È una sensazione sottile, ma evidente. Come l’Amleto di Shakespeare, è preparato, brillante, consapevole più degli altri del peso di ciò che ha davanti. Ma proprio per questo incapace di liberarsi davvero dal significato delle cose. Amleto non fallisce perché non comprende la realtà; al contrario, ne comprende troppo il peso. E quella lucidità finisce quasi per immobilizzarlo.
Per certi aspetti, anche Russell sembra vivere qualcosa di simile. Per anni è apparso come il prototipo perfetto del campione moderno: metodico, rigoroso, intelligentissimo nella gestione tecnica del proprio lavoro. Uno che avrebbe dovuto arrivare pronto al momento della consacrazione proprio grazie alla sua capacità di controllo.
Ma il controllo assoluto, nello sport come nella vita, è un’illusione. Arriva sempre un momento in cui il talento non basta più, la preparazione nemmeno, e ciò che fa davvero la differenza è il modo in cui scegli di convivere con la paura di perdere. È il momento in cui capisci che il peso non rappresenta un ostacolo alla grandezza: è il prezzo inevitabile della grandezza stessa.
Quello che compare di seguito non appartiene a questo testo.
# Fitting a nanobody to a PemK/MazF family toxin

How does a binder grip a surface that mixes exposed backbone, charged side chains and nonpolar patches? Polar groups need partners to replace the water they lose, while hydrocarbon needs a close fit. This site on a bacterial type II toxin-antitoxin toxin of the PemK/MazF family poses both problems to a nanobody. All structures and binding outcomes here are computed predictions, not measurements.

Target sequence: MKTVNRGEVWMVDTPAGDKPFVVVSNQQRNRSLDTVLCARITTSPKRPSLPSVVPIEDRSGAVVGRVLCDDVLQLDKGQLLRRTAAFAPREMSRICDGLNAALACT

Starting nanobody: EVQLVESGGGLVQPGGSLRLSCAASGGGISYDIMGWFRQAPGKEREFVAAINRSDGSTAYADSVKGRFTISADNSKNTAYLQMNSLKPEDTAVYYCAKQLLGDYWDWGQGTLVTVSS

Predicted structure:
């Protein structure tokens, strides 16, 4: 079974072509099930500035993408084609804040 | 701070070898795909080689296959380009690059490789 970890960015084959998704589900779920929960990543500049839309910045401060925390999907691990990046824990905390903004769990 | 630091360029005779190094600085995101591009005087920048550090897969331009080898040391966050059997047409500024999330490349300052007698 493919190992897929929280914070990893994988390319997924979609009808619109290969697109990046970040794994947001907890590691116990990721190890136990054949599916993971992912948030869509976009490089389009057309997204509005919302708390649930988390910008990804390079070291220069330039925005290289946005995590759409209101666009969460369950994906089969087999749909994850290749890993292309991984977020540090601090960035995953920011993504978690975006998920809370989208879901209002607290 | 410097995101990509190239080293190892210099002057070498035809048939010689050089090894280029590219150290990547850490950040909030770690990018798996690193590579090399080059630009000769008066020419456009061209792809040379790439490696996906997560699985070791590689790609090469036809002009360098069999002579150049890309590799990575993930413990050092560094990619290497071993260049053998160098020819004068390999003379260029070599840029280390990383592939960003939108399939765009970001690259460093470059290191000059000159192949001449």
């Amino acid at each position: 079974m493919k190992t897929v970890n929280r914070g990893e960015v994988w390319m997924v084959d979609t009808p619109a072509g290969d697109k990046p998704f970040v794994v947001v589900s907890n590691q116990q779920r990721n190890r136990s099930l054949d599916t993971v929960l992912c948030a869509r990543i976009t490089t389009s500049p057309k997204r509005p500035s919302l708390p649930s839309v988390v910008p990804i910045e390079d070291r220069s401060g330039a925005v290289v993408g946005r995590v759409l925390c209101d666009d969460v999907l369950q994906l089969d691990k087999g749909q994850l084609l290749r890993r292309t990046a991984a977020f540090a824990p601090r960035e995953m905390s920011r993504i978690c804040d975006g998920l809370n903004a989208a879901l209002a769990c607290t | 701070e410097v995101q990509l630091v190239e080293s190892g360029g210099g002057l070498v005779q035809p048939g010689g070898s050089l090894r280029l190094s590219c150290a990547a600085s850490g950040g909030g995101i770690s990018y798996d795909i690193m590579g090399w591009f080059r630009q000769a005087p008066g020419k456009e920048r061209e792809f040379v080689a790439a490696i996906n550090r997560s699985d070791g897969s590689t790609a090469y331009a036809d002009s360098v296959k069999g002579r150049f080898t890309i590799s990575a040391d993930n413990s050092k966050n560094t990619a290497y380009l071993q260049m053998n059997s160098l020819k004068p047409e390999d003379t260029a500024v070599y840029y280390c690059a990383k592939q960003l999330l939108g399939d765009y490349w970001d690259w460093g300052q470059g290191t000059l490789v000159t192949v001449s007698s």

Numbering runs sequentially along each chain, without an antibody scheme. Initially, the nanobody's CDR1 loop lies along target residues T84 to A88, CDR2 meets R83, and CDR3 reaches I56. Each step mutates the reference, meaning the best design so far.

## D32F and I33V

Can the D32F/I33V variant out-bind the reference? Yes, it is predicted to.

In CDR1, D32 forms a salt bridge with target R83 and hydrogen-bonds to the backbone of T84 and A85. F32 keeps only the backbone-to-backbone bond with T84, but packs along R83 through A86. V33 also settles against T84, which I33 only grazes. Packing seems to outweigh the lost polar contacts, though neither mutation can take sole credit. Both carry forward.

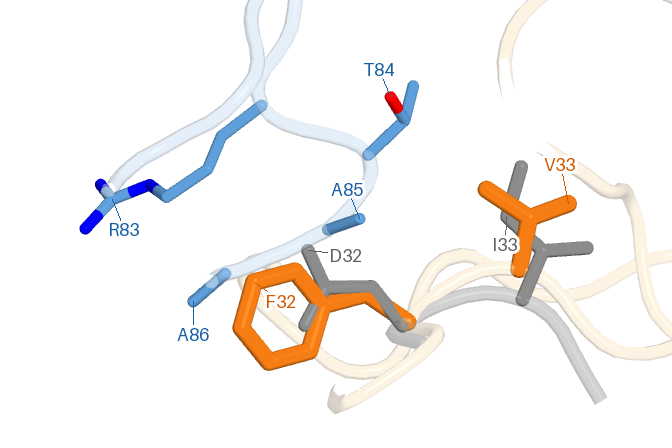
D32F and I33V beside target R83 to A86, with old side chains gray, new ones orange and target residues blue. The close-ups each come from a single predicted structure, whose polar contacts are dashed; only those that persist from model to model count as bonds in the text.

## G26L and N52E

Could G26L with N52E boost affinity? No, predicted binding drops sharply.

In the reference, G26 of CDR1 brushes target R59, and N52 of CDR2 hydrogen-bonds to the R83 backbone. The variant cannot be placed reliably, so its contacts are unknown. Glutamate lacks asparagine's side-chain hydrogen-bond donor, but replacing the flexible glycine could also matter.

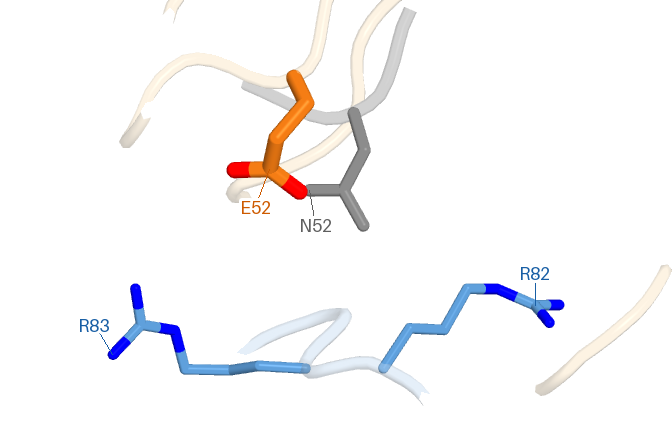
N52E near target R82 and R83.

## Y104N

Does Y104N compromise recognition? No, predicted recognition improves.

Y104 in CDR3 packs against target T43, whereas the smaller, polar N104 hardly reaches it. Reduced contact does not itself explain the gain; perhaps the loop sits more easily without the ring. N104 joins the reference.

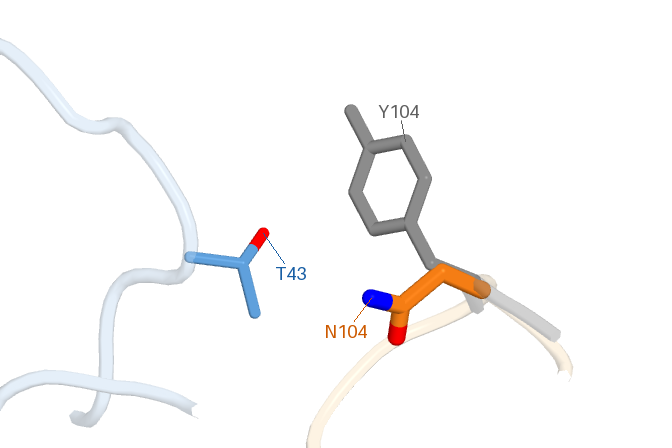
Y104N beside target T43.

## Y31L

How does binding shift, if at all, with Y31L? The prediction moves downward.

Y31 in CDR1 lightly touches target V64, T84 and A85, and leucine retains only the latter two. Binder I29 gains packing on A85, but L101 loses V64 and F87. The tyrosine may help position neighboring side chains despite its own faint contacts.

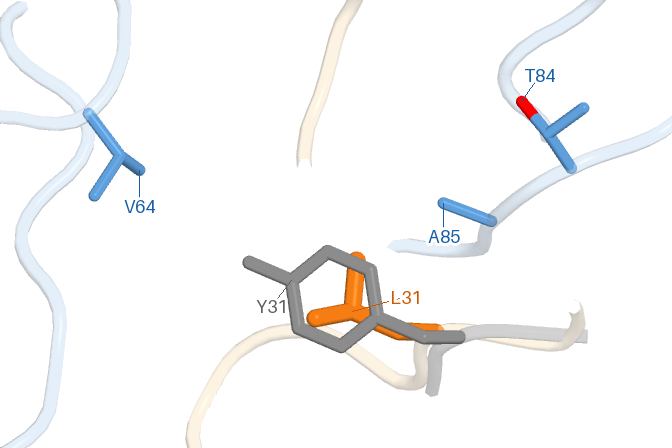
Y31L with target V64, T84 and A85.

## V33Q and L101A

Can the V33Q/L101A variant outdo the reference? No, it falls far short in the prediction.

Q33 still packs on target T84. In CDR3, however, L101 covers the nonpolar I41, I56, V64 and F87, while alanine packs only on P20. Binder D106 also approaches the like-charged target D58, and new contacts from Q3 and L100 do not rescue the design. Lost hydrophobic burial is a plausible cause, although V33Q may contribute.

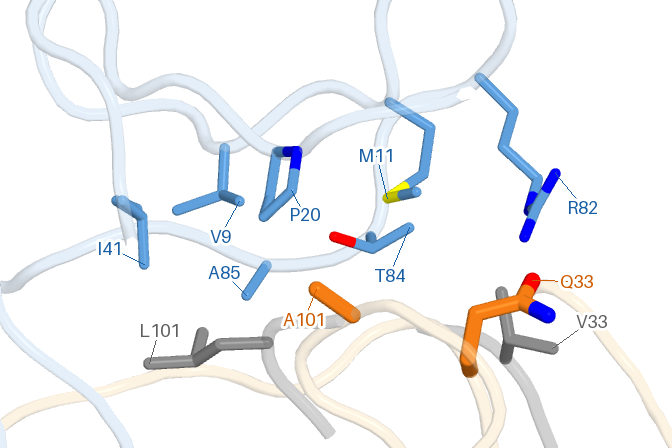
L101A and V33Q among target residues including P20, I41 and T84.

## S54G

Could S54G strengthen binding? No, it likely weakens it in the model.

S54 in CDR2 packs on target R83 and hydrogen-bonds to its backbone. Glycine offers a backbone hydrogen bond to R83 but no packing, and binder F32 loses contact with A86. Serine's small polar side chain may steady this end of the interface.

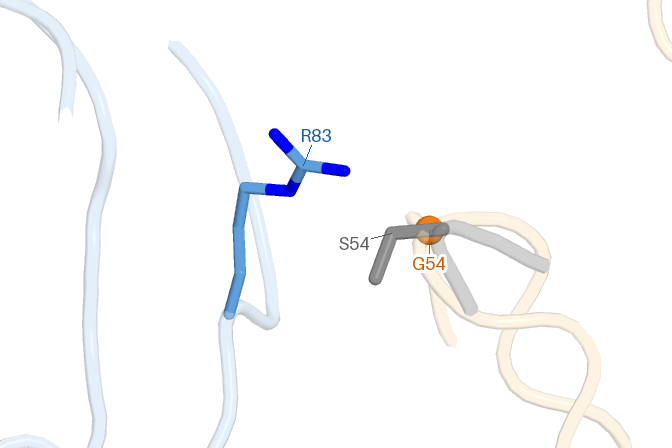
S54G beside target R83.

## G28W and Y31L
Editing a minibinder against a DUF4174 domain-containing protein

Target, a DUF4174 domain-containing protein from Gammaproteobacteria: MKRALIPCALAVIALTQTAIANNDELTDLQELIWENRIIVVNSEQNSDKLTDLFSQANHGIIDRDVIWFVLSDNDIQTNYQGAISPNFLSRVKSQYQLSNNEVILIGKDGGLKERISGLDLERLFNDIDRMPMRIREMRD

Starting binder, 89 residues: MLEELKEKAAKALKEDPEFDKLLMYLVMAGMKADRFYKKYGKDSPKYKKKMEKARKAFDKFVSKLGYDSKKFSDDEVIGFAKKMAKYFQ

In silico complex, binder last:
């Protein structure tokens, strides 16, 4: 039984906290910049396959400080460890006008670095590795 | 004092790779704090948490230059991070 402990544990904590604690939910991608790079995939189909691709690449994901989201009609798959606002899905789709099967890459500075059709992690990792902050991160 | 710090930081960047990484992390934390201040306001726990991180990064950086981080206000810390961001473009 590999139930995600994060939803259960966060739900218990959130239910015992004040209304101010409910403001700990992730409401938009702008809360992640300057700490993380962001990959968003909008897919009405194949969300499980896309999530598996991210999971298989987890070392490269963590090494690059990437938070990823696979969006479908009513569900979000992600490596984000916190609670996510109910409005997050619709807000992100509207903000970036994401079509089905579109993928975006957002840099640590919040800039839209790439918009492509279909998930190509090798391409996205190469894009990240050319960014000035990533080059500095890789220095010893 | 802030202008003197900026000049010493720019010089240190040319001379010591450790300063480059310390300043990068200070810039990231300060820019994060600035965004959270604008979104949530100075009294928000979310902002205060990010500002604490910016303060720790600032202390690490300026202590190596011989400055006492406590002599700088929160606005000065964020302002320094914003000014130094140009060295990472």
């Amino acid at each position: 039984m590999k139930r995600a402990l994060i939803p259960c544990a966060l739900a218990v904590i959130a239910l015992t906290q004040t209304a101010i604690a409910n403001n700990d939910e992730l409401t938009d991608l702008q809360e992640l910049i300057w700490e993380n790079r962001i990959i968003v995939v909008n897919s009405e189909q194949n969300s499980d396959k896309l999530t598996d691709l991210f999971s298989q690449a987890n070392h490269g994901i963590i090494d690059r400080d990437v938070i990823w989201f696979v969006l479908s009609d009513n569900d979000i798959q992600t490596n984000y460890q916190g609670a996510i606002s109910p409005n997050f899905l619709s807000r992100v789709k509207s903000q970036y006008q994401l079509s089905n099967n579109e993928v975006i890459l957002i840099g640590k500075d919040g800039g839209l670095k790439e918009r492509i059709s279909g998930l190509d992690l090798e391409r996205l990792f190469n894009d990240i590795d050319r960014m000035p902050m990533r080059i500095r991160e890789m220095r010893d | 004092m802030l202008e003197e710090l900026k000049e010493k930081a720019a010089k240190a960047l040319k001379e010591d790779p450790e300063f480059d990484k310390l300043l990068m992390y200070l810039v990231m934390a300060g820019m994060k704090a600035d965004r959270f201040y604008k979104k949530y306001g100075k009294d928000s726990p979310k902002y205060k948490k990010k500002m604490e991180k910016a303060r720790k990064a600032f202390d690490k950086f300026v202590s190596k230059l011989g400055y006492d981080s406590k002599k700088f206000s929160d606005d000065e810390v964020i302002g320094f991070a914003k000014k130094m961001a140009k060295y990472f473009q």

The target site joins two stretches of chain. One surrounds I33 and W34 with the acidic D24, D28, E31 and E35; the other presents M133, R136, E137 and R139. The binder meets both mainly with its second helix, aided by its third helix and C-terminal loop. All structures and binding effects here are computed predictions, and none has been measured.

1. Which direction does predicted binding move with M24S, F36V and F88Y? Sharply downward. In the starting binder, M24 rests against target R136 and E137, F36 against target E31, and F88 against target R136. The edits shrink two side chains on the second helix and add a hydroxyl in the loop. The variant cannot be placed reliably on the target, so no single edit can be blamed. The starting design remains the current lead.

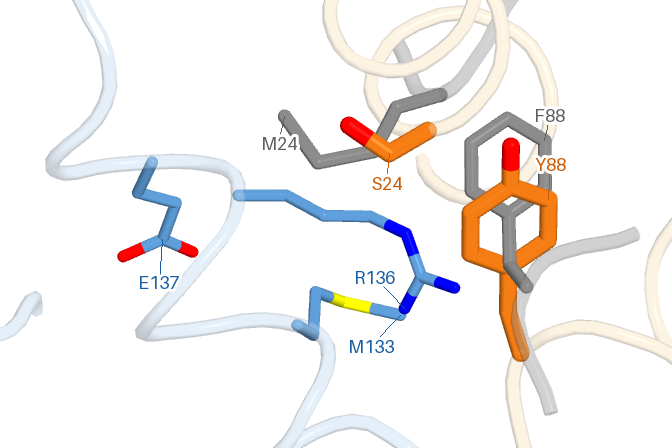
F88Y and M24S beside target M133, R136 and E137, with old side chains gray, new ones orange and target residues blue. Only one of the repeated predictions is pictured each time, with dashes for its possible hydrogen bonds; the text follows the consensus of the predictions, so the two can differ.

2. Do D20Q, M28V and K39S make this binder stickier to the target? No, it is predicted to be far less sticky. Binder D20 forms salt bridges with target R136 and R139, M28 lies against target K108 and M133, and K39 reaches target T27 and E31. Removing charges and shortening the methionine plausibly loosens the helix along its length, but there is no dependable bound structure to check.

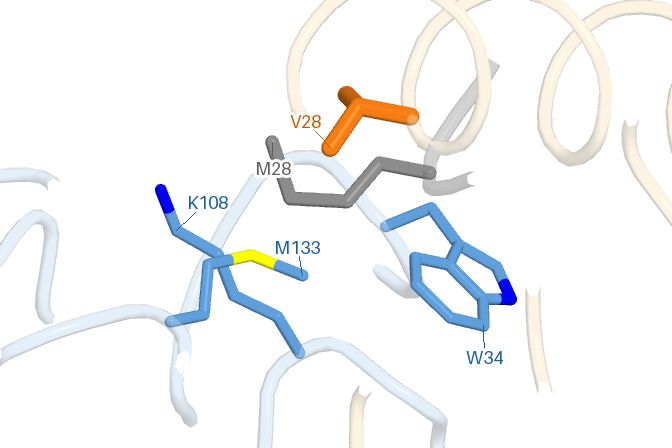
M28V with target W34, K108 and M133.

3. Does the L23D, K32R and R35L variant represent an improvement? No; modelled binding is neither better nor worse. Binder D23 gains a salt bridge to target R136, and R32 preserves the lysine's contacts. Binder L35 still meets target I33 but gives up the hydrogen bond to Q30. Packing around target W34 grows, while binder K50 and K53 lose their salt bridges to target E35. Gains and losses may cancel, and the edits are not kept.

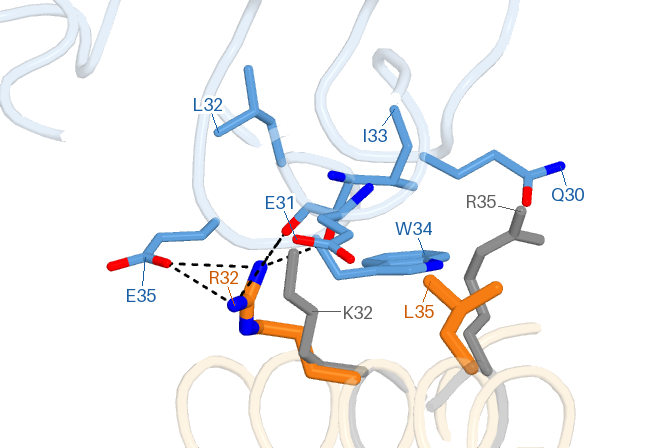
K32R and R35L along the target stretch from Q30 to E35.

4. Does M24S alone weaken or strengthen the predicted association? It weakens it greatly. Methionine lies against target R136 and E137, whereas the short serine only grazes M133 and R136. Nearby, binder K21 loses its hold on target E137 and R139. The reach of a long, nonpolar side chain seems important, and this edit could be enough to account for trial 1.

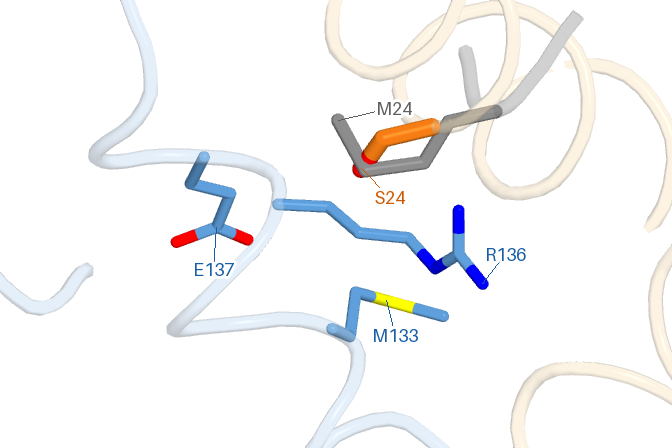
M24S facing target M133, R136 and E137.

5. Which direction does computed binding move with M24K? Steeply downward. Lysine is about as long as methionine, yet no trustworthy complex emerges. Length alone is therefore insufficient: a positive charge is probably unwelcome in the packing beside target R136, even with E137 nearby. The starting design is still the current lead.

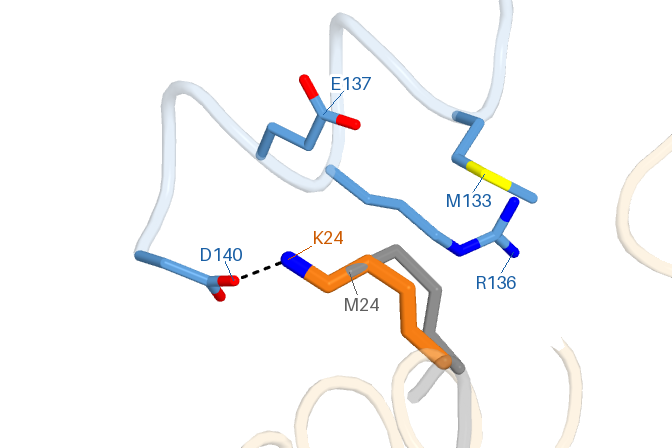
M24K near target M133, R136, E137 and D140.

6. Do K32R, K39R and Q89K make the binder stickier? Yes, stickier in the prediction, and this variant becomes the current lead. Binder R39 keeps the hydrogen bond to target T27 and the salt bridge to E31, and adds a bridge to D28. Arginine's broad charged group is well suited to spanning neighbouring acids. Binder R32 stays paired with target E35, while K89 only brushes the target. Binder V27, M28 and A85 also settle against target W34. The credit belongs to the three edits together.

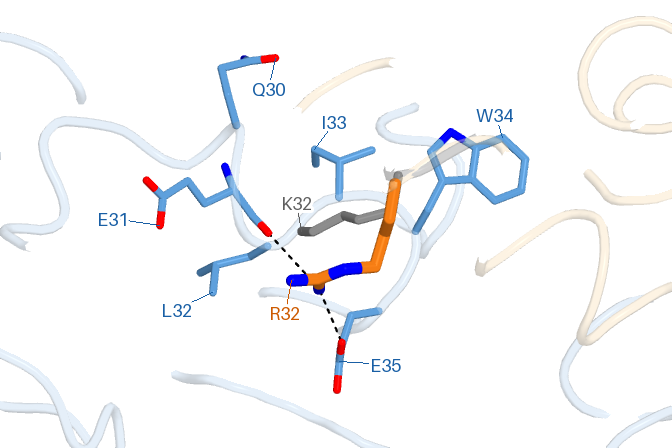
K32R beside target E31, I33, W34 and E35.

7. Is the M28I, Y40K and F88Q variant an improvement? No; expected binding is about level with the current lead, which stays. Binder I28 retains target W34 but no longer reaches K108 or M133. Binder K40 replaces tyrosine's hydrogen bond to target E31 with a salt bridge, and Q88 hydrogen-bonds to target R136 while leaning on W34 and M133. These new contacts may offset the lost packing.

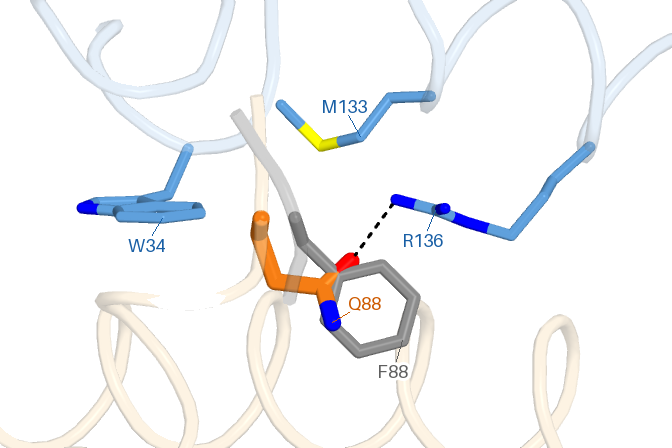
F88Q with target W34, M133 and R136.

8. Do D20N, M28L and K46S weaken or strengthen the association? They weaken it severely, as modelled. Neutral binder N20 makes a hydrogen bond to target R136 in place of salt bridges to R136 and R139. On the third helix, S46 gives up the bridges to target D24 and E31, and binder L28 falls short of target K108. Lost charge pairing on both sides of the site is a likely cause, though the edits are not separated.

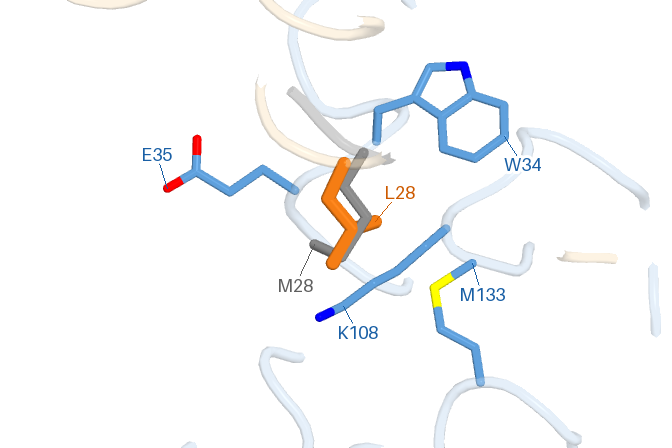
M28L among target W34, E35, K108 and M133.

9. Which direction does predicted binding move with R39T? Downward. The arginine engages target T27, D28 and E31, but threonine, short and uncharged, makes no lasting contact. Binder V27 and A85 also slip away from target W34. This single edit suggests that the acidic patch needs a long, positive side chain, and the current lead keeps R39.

È qui che il confronto interno con Antonelli assume quasi un significato simbolico. Perché il giovane italiano sembra vivere questo inizio di ascesa con la leggerezza inconsapevole di chi non ha ancora avuto il tempo di trasformare la pressione in ossessione. George, invece, quella pressione la sente tutta, e quando provi a convincerti di non aver più nulla da perdere dopo appena cinque gare di una stagione così lunga, forse stai confessando proprio quanto quel peso ti stia consumando.
Il Canada rischia di raccontare molto più di un ritiro: i punti si recuperano, le stagioni cambiano direzione in fretta e la Formula 1 ha sempre la memoria corta quando tornano i risultati. Molto più difficile, invece, è superare il momento in cui un pilota inizia inconsciamente a proteggersi dalla grandezza che lui stesso ha inseguito per tutta la carriera.
E forse è proprio qui che si trova oggi Russell: nel punto più scomodo e più decisivo della sua crescita. Quello in cui non basta più essere pronti a vincere. Bisogna essere pronti anche a sopportare cosa significhi davvero provarci.